*** Opening Supplied material ***

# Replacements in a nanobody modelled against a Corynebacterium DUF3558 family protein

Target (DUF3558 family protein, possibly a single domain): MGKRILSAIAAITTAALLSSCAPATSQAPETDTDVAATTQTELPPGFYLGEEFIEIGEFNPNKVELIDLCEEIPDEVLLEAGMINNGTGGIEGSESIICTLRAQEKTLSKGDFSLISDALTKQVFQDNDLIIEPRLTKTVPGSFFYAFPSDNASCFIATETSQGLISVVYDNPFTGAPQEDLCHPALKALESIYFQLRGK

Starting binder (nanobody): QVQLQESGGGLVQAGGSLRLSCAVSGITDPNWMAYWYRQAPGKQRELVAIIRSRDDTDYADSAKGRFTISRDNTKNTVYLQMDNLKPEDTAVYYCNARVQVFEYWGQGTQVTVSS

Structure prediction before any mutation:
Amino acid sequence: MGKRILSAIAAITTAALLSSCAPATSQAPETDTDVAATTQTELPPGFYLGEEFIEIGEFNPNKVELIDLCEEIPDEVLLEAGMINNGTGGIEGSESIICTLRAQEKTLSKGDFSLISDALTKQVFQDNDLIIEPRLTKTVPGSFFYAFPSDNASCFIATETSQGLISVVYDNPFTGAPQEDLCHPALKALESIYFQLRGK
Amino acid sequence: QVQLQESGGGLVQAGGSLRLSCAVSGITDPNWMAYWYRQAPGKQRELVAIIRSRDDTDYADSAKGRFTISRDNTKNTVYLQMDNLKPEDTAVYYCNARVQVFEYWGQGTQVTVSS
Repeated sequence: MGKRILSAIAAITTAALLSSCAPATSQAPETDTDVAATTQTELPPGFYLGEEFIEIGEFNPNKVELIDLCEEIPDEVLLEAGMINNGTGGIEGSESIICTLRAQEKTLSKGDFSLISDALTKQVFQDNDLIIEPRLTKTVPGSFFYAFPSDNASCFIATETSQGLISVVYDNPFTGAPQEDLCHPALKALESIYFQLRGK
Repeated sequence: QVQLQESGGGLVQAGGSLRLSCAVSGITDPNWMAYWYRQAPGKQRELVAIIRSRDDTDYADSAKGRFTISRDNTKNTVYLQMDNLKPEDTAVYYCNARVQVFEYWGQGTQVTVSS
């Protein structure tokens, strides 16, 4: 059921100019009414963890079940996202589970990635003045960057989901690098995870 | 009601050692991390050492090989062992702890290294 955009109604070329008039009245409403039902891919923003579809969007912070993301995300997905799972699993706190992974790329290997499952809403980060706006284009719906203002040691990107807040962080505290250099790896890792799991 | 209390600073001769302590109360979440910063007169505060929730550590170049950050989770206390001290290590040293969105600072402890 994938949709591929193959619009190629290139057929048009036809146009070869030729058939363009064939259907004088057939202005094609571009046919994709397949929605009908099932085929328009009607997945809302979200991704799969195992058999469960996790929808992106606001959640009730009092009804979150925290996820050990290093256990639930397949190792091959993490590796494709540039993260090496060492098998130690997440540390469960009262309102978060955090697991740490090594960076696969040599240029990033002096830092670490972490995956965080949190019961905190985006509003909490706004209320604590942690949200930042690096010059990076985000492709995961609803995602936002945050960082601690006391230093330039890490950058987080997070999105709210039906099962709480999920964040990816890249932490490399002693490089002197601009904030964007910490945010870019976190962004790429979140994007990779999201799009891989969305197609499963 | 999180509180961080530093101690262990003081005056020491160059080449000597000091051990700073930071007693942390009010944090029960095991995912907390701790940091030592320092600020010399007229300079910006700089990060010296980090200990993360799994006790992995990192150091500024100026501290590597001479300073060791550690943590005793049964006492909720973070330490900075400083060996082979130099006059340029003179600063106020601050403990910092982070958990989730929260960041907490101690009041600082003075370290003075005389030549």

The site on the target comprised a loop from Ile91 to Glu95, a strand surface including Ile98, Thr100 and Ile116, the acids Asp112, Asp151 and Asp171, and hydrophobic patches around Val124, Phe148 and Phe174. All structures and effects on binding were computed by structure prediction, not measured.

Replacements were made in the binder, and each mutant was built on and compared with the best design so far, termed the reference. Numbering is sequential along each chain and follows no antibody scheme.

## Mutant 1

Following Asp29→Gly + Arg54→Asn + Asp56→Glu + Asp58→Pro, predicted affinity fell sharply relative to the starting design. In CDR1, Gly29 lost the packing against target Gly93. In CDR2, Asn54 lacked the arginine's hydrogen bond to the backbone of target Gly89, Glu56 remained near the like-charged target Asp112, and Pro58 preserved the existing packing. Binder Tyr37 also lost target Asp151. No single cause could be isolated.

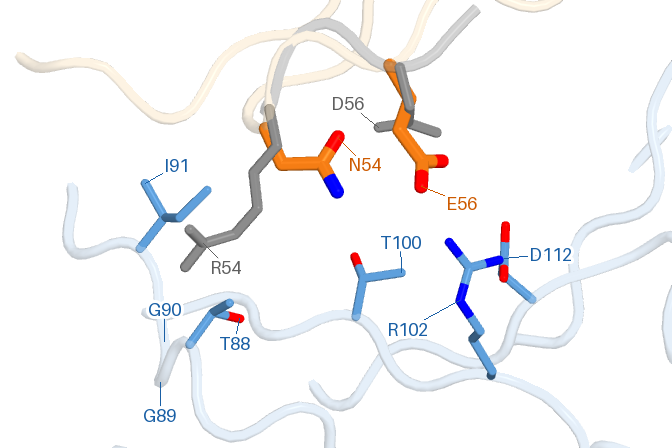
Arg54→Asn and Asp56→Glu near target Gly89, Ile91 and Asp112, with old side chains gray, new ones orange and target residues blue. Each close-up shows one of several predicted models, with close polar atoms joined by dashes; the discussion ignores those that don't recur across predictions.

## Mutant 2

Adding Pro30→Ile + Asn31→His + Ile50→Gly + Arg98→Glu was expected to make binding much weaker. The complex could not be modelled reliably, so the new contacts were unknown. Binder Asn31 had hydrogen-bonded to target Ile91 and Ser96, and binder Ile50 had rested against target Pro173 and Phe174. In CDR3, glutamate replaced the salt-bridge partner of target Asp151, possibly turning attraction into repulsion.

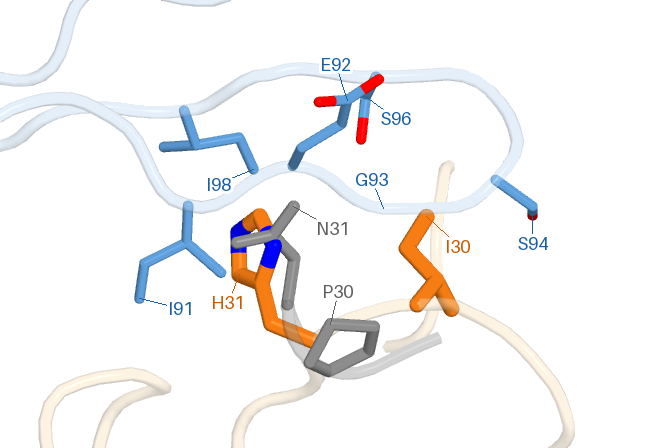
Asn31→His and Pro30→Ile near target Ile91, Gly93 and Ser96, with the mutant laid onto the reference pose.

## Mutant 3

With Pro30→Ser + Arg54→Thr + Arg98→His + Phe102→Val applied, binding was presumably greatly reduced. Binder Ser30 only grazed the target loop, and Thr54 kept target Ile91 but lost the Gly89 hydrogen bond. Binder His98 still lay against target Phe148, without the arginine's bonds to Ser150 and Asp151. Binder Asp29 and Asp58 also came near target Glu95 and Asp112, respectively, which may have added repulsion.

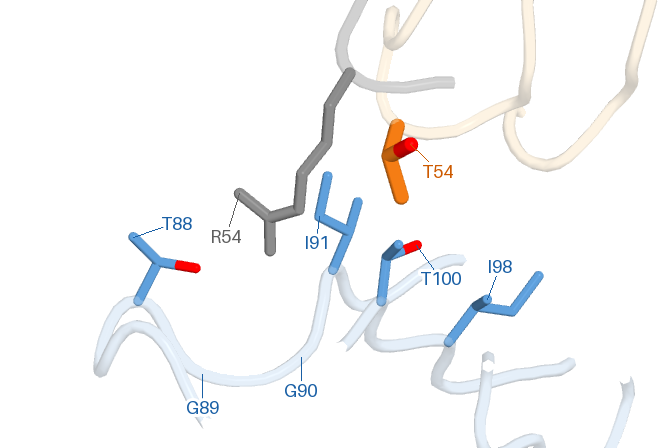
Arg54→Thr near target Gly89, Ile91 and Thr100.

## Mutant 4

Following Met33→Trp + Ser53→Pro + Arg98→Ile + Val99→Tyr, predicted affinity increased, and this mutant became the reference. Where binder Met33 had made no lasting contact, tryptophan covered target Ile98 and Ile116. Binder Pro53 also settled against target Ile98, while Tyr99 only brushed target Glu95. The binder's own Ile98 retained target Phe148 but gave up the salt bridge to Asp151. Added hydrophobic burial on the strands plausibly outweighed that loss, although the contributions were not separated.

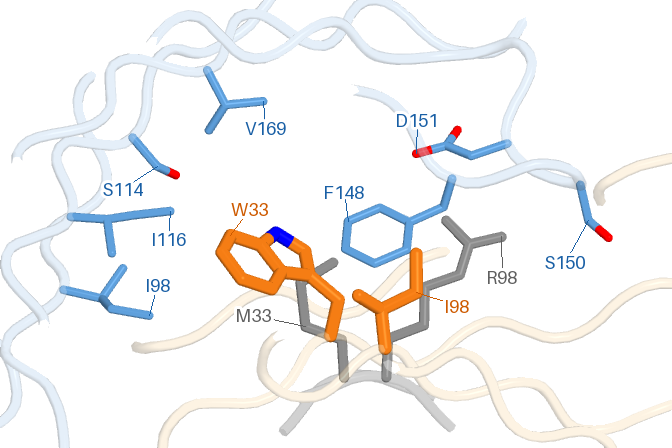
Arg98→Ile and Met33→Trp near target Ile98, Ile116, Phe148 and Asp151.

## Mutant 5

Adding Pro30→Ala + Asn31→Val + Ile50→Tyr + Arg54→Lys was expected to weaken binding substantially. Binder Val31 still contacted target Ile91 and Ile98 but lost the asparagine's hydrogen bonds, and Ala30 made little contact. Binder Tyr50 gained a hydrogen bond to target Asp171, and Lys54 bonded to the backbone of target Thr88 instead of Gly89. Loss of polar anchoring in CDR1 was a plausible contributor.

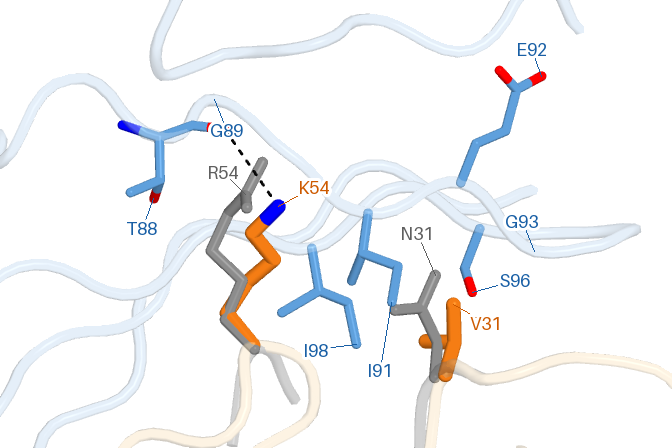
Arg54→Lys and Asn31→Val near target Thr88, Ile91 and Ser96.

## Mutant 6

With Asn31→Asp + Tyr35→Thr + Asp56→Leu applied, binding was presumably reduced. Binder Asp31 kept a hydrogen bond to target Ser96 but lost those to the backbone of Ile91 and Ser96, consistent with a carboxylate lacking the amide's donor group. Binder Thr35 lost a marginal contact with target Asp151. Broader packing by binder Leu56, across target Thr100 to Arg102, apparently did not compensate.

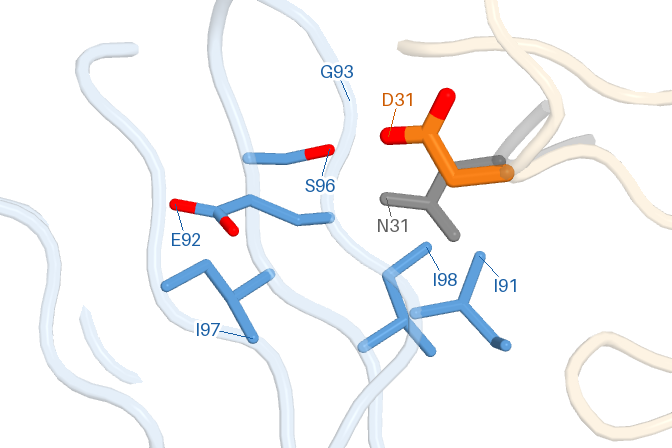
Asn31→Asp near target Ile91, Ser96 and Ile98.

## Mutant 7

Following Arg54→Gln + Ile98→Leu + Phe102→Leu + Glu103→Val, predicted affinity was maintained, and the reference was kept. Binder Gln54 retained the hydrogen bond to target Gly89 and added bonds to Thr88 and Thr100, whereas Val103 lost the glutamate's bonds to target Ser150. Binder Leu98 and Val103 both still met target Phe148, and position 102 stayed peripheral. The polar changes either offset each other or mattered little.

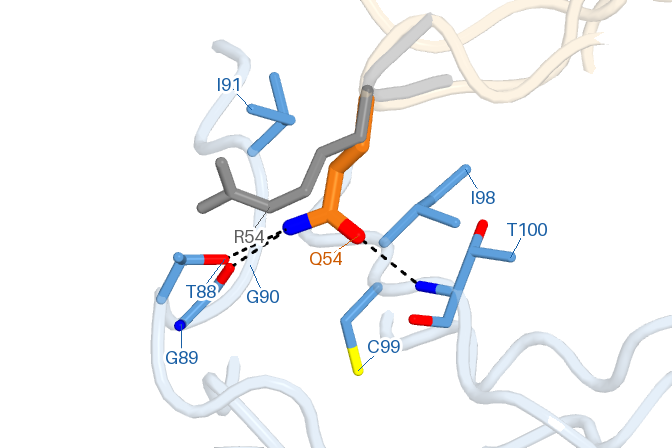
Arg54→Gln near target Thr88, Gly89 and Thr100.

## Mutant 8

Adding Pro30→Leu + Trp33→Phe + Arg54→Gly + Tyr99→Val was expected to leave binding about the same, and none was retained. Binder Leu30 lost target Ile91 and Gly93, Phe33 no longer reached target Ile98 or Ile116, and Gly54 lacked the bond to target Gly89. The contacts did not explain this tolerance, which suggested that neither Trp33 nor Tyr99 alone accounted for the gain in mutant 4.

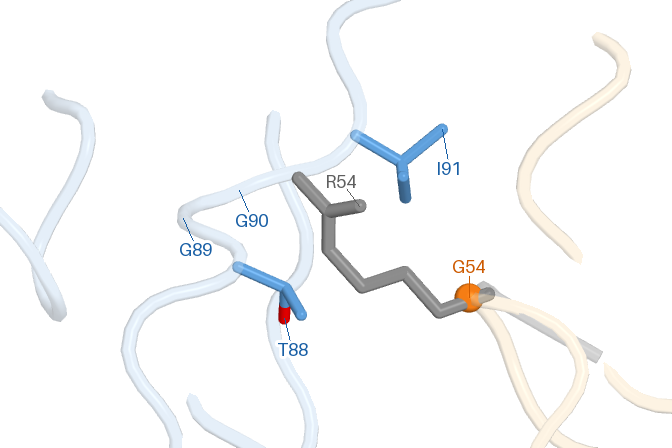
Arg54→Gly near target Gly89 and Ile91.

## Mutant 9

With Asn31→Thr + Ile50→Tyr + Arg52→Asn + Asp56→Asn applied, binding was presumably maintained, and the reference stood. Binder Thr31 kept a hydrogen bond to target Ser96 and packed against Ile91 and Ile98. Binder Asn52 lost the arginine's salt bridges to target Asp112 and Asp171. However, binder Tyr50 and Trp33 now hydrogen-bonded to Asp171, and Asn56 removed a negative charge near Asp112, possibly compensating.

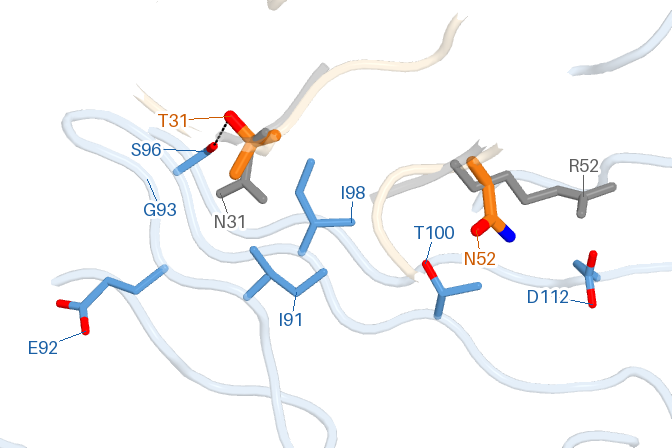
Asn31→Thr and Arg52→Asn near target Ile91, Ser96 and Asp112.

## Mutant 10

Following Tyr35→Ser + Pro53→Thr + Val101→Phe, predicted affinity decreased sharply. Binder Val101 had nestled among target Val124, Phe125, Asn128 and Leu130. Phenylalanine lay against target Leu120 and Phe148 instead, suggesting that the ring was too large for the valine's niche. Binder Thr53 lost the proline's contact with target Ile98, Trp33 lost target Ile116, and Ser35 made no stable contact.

*** Closing Supplied material ***

What is needed: Your answer must reproduce exactly the lines from the line with "## Mutant 8" through the end of the material, both ends included, with every picture dropped.

Response:
## Mutant 8

Adding Pro30→Leu + Trp33→Phe + Arg54→Gly + Tyr99→Val was expected to leave binding about the same, and none was retained. Binder Leu30 lost target Ile91 and Gly93, Phe33 no longer reached target Ile98 or Ile116, and Gly54 lacked the bond to target Gly89. The contacts did not explain this tolerance, which suggested that neither Trp33 nor Tyr99 alone accounted for the gain in mutant 4.

Arg54→Gly near target Gly89 and Ile91.

## Mutant 9

With Asn31→Thr + Ile50→Tyr + Arg52→Asn + Asp56→Asn applied, binding was presumably maintained, and the reference stood. Binder Thr31 kept a hydrogen bond to target Ser96 and packed against Ile91 and Ile98. Binder Asn52 lost the arginine's salt bridges to target Asp112 and Asp171. However, binder Tyr50 and Trp33 now hydrogen-bonded to Asp171, and Asn56 removed a negative charge near Asp112, possibly compensating.

Asn31→Thr and Arg52→Asn near target Ile91, Ser96 and Asp112.

## Mutant 10

Following Tyr35→Ser + Pro53→Thr + Val101→Phe, predicted affinity decreased sharply. Binder Val101 had nestled among target Val124, Phe125, Asn128 and Leu130. Phenylalanine lay against target Leu120 and Phe148 instead, suggesting that the ring was too large for the valine's niche. Binder Thr53 lost the proline's contact with target Ile98, Trp33 lost target Ile116, and Ser35 made no stable contact.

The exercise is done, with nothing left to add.